I hate the moon - I am afraid of it - for when it shines on certain
scenes
familiar and loved it sometimes makes them unfamiliar and hideous.
It was in the spectral summer when the moon shone down on the old garden
where I wandered; the spectral summer of narcotic flowers and humid seas
of
foliage that bring wild and many-coloured dreams. And as I walked by the
shallow crystal stream I saw unwonted ripples tipped with yellow light,
as if those placid waters were drawn on in resistless currents to
strange oceans that are not in the world. Silent and sparkling, bright
and baleful, those moon-cursed waters hurried I knew not whither; whilst
from the embowered banks white lotos-blossoms fluttered one by one in
the opiate night-wind and dropped despairingly into the stream, swirling
away horribly under the arched, carven bridge, and staring back with the
sinister resignation of calm, dead faces.
And as I ran along the shore, crushing sleeping flowers with heedless
feet
and maddened ever by the fear of unknown things and the lure of the dead
faces, I saw that the garden had no end under that moon; for where by
day the walls were, there stretched now only new vistas of trees and
paths, flowers and
shrubs, stone idols and pagodas, and bendings of the yellow-litten
stream past
grassy banks and under grotesque bridges of marble. And the lips of the
dead
lotos-faces whispered sadly, and bade me follow, nor did I cease my
steps till
the stream became a river, and joined amidst marshes of swaying reeds
and
beaches of gleaming sand the shore of a vast and nameless sea.
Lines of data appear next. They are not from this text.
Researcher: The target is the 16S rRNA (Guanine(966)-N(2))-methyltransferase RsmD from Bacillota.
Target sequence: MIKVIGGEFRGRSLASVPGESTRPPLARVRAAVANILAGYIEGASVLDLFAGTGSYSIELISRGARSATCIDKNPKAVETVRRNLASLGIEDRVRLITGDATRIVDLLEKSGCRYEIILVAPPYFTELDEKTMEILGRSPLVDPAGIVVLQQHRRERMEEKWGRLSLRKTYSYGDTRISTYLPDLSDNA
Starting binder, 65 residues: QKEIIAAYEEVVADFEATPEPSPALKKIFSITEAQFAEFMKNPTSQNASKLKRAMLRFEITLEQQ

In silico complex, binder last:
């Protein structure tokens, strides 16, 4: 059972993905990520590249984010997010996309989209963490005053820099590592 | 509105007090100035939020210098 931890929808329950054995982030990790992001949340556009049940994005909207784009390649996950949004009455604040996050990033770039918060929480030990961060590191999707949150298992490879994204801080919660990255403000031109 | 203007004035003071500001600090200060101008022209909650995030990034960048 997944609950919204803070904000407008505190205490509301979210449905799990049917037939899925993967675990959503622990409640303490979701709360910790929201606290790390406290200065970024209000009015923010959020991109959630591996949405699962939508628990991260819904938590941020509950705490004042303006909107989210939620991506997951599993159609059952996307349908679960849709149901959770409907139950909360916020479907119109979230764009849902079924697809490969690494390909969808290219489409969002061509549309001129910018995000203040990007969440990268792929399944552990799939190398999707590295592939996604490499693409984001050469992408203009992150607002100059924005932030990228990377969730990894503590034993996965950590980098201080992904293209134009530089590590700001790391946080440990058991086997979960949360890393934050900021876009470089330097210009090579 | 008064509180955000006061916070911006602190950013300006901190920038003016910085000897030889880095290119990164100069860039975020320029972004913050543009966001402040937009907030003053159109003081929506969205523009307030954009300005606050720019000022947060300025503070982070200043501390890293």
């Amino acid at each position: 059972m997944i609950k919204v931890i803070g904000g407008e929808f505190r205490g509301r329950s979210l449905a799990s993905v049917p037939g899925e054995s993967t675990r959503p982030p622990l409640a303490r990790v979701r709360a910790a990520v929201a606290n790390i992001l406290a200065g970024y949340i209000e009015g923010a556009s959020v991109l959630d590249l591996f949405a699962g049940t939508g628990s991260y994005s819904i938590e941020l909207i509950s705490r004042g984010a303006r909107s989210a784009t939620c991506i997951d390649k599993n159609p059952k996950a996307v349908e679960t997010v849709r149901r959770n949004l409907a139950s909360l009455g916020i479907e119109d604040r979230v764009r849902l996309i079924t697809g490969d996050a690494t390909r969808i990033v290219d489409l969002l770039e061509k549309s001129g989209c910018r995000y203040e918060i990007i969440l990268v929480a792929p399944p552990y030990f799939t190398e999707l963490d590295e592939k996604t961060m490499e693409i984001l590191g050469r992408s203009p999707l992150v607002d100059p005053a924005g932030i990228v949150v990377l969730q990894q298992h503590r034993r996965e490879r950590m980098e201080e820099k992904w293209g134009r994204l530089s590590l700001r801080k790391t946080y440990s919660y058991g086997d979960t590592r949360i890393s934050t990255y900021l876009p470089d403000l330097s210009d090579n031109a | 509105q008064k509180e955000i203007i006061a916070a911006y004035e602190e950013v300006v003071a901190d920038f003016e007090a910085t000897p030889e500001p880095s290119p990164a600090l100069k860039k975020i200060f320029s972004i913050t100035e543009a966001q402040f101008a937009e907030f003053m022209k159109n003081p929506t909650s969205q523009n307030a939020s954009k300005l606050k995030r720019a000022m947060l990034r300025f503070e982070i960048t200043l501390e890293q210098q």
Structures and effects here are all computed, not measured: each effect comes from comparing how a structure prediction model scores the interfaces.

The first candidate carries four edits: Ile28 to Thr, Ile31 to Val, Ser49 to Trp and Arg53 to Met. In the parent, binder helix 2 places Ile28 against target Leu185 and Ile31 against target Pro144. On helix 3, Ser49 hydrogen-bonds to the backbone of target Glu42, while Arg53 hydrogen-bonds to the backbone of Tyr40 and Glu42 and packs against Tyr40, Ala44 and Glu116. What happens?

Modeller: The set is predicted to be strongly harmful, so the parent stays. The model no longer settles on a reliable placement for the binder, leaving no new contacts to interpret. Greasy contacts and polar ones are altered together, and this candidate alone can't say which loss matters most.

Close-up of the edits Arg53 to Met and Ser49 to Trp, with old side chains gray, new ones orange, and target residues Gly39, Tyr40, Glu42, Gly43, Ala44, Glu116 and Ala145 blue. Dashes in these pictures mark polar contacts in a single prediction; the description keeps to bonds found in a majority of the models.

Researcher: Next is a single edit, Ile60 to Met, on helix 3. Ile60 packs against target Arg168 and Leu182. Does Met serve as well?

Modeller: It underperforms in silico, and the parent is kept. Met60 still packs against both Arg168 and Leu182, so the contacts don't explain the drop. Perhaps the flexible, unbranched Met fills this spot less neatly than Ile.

Upon that sea the hateful moon shone, and over its unvocal waves weird
perfumes breeded. And as I saw therein the lotos-faces vanish, I longed
for nets that I might capture them and learn from them the secrets which
the moon had brought upon the night. But when that moon went over to the
west and the still tide ebbed from the sullen shore, I saw in that light
old spires that the waves almost uncovered, and white columns gay with
festoons of green seaweed. And knowing that to this sunken place all the
dead had come, I trembled and did not wish again to speak with the lotos-faces.
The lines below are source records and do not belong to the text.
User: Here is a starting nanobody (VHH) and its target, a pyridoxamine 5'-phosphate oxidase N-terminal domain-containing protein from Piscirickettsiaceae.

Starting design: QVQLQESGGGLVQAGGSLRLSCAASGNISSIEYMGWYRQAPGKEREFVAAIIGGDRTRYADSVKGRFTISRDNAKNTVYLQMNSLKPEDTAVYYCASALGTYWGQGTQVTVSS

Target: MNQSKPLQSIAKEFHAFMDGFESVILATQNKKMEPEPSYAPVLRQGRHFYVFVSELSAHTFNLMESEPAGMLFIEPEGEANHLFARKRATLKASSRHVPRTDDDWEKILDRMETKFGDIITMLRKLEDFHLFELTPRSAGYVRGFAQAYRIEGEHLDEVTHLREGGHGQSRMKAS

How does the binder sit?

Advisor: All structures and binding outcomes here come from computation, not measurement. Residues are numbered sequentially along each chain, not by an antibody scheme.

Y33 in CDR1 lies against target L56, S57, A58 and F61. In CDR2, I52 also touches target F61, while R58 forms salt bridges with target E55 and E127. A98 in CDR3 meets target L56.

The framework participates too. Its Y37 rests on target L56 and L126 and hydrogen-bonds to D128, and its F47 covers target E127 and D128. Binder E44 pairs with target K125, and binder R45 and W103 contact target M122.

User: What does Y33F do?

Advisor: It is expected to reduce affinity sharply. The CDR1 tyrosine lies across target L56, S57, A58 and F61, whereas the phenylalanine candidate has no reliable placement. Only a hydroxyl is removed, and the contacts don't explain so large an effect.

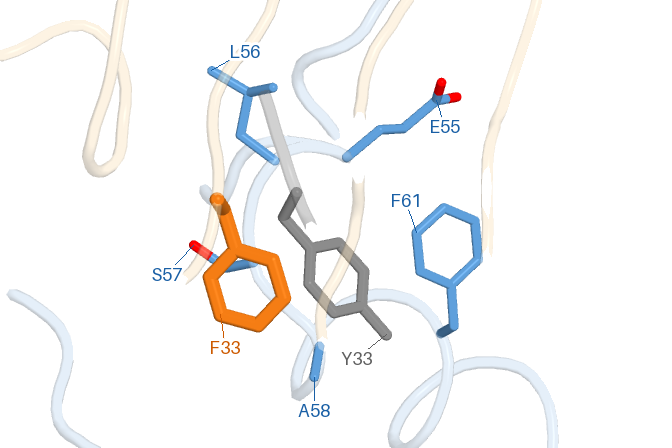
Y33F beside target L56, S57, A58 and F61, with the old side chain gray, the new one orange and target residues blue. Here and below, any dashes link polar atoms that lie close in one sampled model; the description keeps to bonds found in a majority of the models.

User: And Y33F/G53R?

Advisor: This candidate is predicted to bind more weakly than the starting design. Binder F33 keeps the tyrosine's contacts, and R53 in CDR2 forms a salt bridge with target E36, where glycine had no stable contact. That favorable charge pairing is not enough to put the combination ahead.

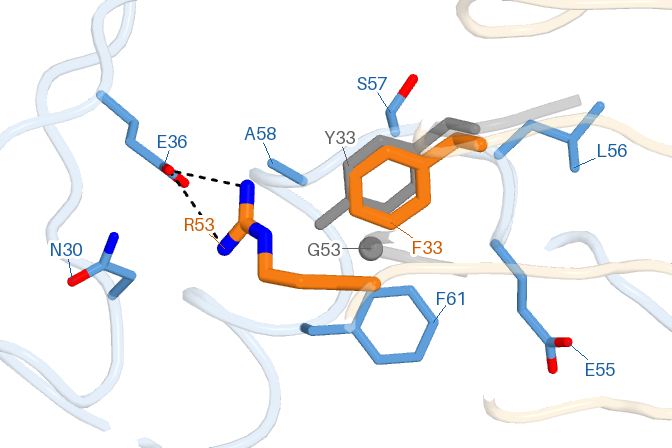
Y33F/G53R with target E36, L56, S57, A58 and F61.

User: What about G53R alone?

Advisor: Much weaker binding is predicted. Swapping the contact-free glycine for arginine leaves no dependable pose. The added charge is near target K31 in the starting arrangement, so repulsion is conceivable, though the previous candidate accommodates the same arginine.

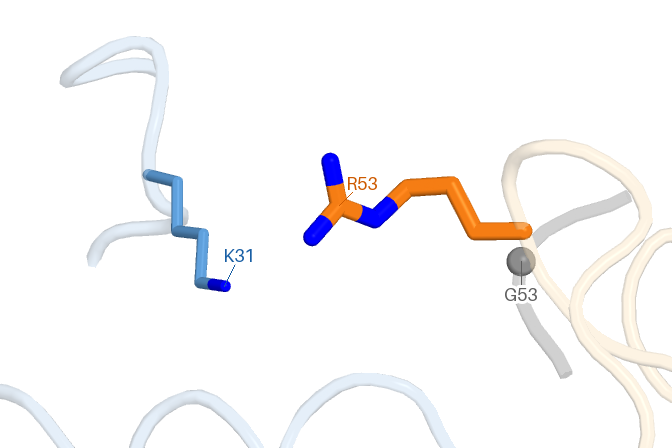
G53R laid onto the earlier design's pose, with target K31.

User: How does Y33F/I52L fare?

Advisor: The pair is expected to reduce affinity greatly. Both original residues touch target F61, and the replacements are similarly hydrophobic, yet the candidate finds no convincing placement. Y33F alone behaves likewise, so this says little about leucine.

Yet when I saw afar out in the sea a black condor descend from the sky
to
seek rest on a vast reef, I would fain have questioned him, and asked
him of
those whom I had known when they were alive. This I would have asked him
had he not been so far away, but he was very far, and could not be seen
at all when he drew nigh that gigantic reef.
So I watched the tide go out under that sinking moon, and saw gleaming
the
spires, the towers, and the roofs of that dead, dripping city. And as I
watched,
my nostrils tried to close against the perfume-conquering stench of the
world's
dead; for truly, in this unplaced and forgotten spot had all the flesh
of the
churchyards gathered for puffy sea-worms to gnaw and glut upon.
Over these horrors the evil moon now hung very low, but the puffy worms
of
the sea need no moon to feed by. And as I watched the ripples that told
of the
writhing of worms beneath, I felt a new chill from afar out whither the
condor
had flown, as if my flesh had caught a horror before my eyes had seen
it.
Nor had my flesh trembled without cause, for when I raised my eyes I saw
that the waters had ebbed very low, shewing much of the vast reef whose
rim I
had seen before. And when I saw that the reef was but the black basalt
crown of a shocking eikon whose monstrous forehead now shown in the dim
moonlight and whose vile hooves must paw the hellish ooze miles below, I
shrieked and shrieked lest the hidden face rise above the waters, and
lest the hidden eyes look at me after the slinking away of that leering
and treacherous yellow moon.
And to escape this relentless thing I plunged gladly and unhesitantly
into
the stinking shallows where amidst weedy walls and sunken streets fat
sea-worms feast upon the world's dead.